While none testified that they had seen outright fraud, Binnall said that the testimony indicated a troubling lack of transparency from the county’s election process, and that in the “heat of an election,” individuals might be tempted to tamper with the results without meaningful oversight in place.
“This is a huge responsibility we've given these people, and they're not subject to any transparency, they're not subject to observers,” he said. “So all we're asking for is some meaningful way to observe this process, some meaningful way also to observe the signature matching process.”
Zunino, representing the secretary of state, conceded that several of the procedural defects raised by the plaintiffs could have merit, but they would better be dealt with by the Legislature, rather than ordered by a judge just a few days before the election.
“That's simply not something that the courts, pardon me, are competent to do on the eve of an election,” he said.
Zunino additionally added that a general fear of voter fraud that would “dilute” ballots of law-following voters was generally not sufficient standing for a last-minute legal request to change election laws — something that other courts, including in Nevada, have generally agreed upon in election-related cases.
“That's not a particularized injury,” he said. “That is an abstract, general injury.
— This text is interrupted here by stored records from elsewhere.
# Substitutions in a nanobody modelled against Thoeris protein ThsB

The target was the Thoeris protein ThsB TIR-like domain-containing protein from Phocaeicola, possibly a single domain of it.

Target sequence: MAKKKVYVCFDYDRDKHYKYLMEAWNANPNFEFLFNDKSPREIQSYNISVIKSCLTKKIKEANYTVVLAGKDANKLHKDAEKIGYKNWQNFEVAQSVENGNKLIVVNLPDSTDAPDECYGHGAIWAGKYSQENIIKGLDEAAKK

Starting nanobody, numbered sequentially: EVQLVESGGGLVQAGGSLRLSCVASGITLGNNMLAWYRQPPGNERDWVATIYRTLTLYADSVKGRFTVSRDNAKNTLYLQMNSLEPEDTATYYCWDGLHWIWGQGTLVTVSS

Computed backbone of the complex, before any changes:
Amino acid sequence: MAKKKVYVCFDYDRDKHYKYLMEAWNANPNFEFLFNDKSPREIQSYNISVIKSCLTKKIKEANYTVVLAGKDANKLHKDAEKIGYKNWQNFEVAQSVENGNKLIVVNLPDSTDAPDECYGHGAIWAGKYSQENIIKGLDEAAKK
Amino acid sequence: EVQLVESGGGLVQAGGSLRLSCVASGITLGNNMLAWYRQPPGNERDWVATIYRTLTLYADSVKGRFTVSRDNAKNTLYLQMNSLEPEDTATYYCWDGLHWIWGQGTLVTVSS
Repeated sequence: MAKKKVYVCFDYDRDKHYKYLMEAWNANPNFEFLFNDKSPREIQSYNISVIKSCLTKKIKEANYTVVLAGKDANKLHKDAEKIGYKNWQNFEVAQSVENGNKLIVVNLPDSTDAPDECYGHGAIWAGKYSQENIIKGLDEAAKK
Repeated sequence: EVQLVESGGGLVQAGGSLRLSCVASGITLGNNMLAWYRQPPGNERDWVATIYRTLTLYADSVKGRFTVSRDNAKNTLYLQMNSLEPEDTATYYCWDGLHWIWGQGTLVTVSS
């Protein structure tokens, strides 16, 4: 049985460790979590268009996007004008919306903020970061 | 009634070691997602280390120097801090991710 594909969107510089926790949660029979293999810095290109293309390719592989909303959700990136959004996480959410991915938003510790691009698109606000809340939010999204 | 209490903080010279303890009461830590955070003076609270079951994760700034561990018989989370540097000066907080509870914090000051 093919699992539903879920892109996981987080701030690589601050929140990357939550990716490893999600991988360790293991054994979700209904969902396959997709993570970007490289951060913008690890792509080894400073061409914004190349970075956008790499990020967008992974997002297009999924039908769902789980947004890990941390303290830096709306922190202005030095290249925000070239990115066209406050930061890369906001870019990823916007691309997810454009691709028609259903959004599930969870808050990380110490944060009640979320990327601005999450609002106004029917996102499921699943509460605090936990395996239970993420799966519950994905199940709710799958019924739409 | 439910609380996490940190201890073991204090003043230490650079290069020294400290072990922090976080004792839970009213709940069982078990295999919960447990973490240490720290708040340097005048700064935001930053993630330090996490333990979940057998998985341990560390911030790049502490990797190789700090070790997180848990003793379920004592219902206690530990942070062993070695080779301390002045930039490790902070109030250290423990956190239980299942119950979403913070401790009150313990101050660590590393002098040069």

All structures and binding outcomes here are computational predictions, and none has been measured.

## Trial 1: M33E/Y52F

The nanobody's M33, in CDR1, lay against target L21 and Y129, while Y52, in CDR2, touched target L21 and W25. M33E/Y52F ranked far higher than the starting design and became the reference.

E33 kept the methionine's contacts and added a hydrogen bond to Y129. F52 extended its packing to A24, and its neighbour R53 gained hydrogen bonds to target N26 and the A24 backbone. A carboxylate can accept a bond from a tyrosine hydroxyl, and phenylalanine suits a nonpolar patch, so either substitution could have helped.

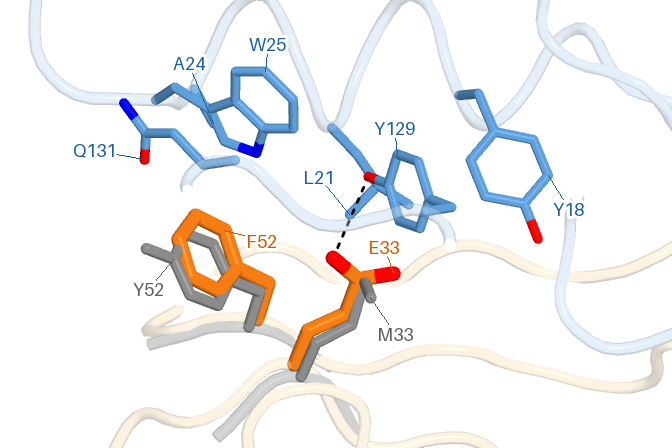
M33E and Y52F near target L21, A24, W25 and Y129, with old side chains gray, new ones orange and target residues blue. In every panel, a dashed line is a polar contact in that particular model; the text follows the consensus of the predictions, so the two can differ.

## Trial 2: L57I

It's an injury to everyone.”
Binnall also challenged Gloria over the use of the county’s ballot counting and signature verification machine, which it purchased earlier this year in anticipation of a rush of mail votes owing to the COVID-19 pandemic. Gloria said the machine has so far accepted about 30 percent of signatures attached to ballots right off the bat, and that he had lowered the default settings after testing it with other groups of signatures. Signatures matched by the machine are not mechanically checked by election employees.
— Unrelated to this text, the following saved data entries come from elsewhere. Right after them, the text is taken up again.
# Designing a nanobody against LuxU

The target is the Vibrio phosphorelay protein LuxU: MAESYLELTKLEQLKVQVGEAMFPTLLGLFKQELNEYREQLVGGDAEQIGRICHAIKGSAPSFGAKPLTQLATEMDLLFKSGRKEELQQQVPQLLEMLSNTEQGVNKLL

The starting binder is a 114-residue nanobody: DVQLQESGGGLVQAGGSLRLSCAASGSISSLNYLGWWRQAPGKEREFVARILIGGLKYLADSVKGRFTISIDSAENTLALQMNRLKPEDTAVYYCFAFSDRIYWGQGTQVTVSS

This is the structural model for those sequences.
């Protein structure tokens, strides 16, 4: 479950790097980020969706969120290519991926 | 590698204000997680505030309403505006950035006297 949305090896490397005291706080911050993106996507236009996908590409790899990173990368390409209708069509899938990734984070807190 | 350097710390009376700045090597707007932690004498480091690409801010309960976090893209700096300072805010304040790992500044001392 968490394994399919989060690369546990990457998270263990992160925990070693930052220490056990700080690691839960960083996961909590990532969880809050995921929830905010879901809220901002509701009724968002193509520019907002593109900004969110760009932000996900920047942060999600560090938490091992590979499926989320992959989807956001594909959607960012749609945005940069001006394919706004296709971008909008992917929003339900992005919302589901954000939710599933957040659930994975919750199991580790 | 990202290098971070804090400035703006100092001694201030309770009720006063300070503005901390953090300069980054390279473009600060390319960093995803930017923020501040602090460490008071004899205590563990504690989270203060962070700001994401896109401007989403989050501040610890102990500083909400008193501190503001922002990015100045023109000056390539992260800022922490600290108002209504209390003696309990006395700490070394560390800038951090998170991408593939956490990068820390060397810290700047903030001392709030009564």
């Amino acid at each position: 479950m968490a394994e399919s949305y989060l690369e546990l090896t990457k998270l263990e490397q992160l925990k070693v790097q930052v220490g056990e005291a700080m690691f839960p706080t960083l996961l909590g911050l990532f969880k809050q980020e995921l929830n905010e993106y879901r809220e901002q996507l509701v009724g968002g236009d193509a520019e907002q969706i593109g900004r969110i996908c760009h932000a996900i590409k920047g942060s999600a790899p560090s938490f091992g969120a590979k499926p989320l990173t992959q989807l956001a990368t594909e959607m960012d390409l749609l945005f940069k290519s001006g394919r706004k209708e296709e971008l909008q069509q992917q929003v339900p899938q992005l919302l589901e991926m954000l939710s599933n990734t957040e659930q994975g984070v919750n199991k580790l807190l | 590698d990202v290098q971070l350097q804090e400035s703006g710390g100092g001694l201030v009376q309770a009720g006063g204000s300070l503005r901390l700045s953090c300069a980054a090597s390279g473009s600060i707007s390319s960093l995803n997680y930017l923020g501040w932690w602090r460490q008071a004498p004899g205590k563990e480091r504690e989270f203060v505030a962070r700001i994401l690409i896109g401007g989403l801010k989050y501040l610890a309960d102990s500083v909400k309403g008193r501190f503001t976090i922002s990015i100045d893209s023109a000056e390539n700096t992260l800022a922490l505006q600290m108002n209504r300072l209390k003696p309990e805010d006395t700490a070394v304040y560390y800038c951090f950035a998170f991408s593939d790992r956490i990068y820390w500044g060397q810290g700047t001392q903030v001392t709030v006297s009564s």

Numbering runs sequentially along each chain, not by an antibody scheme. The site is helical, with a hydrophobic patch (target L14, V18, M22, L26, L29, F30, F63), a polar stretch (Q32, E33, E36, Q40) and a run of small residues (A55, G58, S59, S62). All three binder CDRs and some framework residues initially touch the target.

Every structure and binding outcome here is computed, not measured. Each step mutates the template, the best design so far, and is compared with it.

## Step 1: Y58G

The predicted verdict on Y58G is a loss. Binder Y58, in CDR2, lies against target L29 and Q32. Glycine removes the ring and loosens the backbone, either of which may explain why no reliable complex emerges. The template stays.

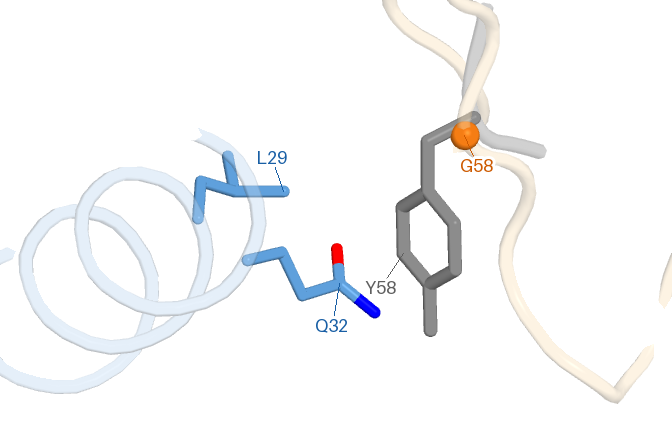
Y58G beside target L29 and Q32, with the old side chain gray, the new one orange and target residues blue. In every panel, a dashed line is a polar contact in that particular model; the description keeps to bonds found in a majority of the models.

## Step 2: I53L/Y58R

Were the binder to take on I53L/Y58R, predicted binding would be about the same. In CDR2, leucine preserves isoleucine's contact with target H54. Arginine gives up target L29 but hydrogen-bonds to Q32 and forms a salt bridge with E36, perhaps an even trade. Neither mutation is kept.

Binnall said that the signature verification machine generally required a certain resolution (200 DPI, or dots per inch), and that many of the signatures on file were transferred over from the state’s Department of Motor Vehicles typically had a lower resolution, below the recommended 200 DPI level.
Even though Gloria testified that his office could likely not finish the ballot count in time if use of the machine was prohibited, Binnall said it was more important to fully ensure that signatures were mechanically verified and not use a machine attempting to match signatures off of poor quality images.
“These are not heavy lifts,” he said. “Yes, it might take a little bit longer, but only 30 percent, for instance, of the votes make it through this machine anyhow.”
But Miller, the attorney representing the county, said the machine was used to capture the “low-hanging fruit” of signatures that closely resemble those on record with the office, and that there was no evidence presented that it was allowing a massive number of forgeries or other compromised ballots through.
Wayne Thorley, the former deputy secretary of state for elections, testified that Clark County’s ballot rejection rate of 1.35 percent was in line with the typical rejection rate statewide and in most other counties.
Miller added that the state Republican Party had known about the county’s plan to use the machine for signature verification as early as June (as part of earlier litigation over the state’s primary election), but had waited until ballots were actually being counted to challenge its use in court — setting up a potentially bigger disruption to the county and state’s election system than if nothing was done.
“They wait until we're in the middle, literally in the middle of counting those ballots to ask us to stop,” she said. “If we stop using that machine, we would have to go out and try to find additional election workers and train them. Mr. Gloria says it's very unlikely that we'll meet our statutory deadline, if at this late date the court comes in and orders us to change our process.”